The Terrible Privacy of Maxwell Sim
- First edition
- Author: Jonathan Coe
- Cover artist: gray318
- Language: English
- Publisher: Penguin Books
- Publication date: 2010
- Publication place: United Kingdom
- Published in English: 27 May 2010
- Media type: Print (hardcover)
- Pages: 339
- ISBN: 978-0-670-91738-9
- Preceded by: The Rain Before It Falls

= The Terrible Privacy of Maxwell Sim =

2010 novel by Jonathan Coe

The Terrible Privacy of Maxwell Sim is the ninth novel by British author Jonathan Coe, first published in the UK on 27 May 2010. It has a picaresque plot, told by the title character in the first person as he journeys first from Australia to his home in Watford, England and then on a promotional race for a toothbrush manufacturer to a remote chemist in the Shetland Islands. The story includes narratives written by other characters that greatly impact on Maxwell Sim, who is also preoccupied and influenced by the life and death of yachtsman Donald Crowhurst.

The book examines identity and isolation, exploring the paradox of loneliness experienced at a time when technology makes connections with other humans easier than ever. Coe has said of his novel that Crowhurst's “story is retold as a parable of loneliness, exploring how post-1968 advances in technology might only have increased our sense of isolation.”
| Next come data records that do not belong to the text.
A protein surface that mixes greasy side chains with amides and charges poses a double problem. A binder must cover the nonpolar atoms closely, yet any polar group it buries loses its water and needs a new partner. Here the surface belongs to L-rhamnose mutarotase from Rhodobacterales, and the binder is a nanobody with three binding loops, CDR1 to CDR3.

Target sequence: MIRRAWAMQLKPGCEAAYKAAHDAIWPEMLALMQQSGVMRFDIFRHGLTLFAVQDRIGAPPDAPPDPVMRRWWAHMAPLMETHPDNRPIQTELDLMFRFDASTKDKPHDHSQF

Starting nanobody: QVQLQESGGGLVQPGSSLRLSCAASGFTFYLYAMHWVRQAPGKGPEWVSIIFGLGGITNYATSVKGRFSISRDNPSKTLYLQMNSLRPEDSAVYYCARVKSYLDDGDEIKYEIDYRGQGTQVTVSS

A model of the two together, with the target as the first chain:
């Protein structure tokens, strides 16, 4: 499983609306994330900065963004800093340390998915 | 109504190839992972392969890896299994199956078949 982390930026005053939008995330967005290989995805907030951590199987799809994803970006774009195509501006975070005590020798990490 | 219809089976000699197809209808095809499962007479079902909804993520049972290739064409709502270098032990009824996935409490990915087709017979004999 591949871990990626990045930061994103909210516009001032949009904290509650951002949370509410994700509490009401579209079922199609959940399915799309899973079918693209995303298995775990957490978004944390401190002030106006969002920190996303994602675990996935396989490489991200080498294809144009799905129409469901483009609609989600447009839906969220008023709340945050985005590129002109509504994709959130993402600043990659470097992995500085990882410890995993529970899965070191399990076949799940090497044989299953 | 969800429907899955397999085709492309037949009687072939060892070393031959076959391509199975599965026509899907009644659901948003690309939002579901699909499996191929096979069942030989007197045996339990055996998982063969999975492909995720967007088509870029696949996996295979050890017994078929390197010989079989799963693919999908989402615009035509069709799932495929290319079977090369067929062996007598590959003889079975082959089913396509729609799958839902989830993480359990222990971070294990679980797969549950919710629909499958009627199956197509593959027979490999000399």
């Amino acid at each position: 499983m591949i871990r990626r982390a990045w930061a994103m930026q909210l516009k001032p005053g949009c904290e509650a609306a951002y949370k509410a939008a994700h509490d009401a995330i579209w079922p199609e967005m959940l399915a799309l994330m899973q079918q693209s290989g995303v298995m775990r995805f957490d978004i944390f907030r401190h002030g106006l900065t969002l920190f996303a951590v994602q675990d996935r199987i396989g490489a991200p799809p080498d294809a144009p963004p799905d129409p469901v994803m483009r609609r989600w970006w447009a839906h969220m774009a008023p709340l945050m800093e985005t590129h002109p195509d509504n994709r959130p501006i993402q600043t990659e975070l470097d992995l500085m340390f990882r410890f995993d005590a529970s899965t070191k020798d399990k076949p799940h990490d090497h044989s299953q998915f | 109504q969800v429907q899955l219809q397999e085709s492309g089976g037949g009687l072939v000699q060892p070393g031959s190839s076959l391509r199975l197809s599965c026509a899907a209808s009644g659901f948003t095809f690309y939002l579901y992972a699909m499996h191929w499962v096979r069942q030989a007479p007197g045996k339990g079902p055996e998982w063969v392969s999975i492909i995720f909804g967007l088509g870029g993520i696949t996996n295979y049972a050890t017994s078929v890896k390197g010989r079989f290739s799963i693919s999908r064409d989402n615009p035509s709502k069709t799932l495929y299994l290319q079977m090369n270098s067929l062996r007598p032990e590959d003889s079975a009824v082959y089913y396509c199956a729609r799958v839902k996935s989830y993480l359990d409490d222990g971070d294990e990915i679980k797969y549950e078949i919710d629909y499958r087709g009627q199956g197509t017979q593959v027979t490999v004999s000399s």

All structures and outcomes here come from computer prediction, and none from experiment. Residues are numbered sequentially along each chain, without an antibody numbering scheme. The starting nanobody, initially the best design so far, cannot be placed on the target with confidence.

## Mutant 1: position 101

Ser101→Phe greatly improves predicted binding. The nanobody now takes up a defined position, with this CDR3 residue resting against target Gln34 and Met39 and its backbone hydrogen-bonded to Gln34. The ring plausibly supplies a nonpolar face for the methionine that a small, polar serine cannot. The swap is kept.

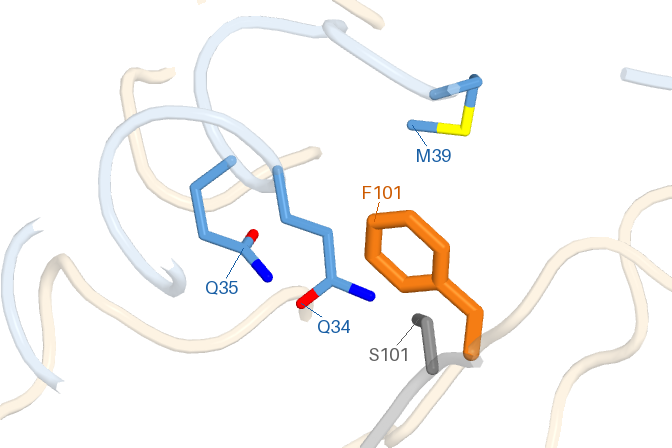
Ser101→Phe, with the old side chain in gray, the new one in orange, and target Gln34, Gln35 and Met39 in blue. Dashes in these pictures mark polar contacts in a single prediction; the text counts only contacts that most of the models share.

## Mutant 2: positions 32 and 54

In The Independents Robert Epstein commented "it takes real panache to write with such flowing comedic ease; his pacing throughout is superb and delivers realistic dialogue and, hence, believable characters". Writing in The Observer the critic Jeremy Paxman wrote that Coe had "noticed something interesting about modern Britain, and fashioned an engaging parable from it".

The Very Private Life of Mister Sim, a French film based on the novel, directed by Michel Leclerc and produced by Delante Films and Karé Productions, was released on 16 December 2015.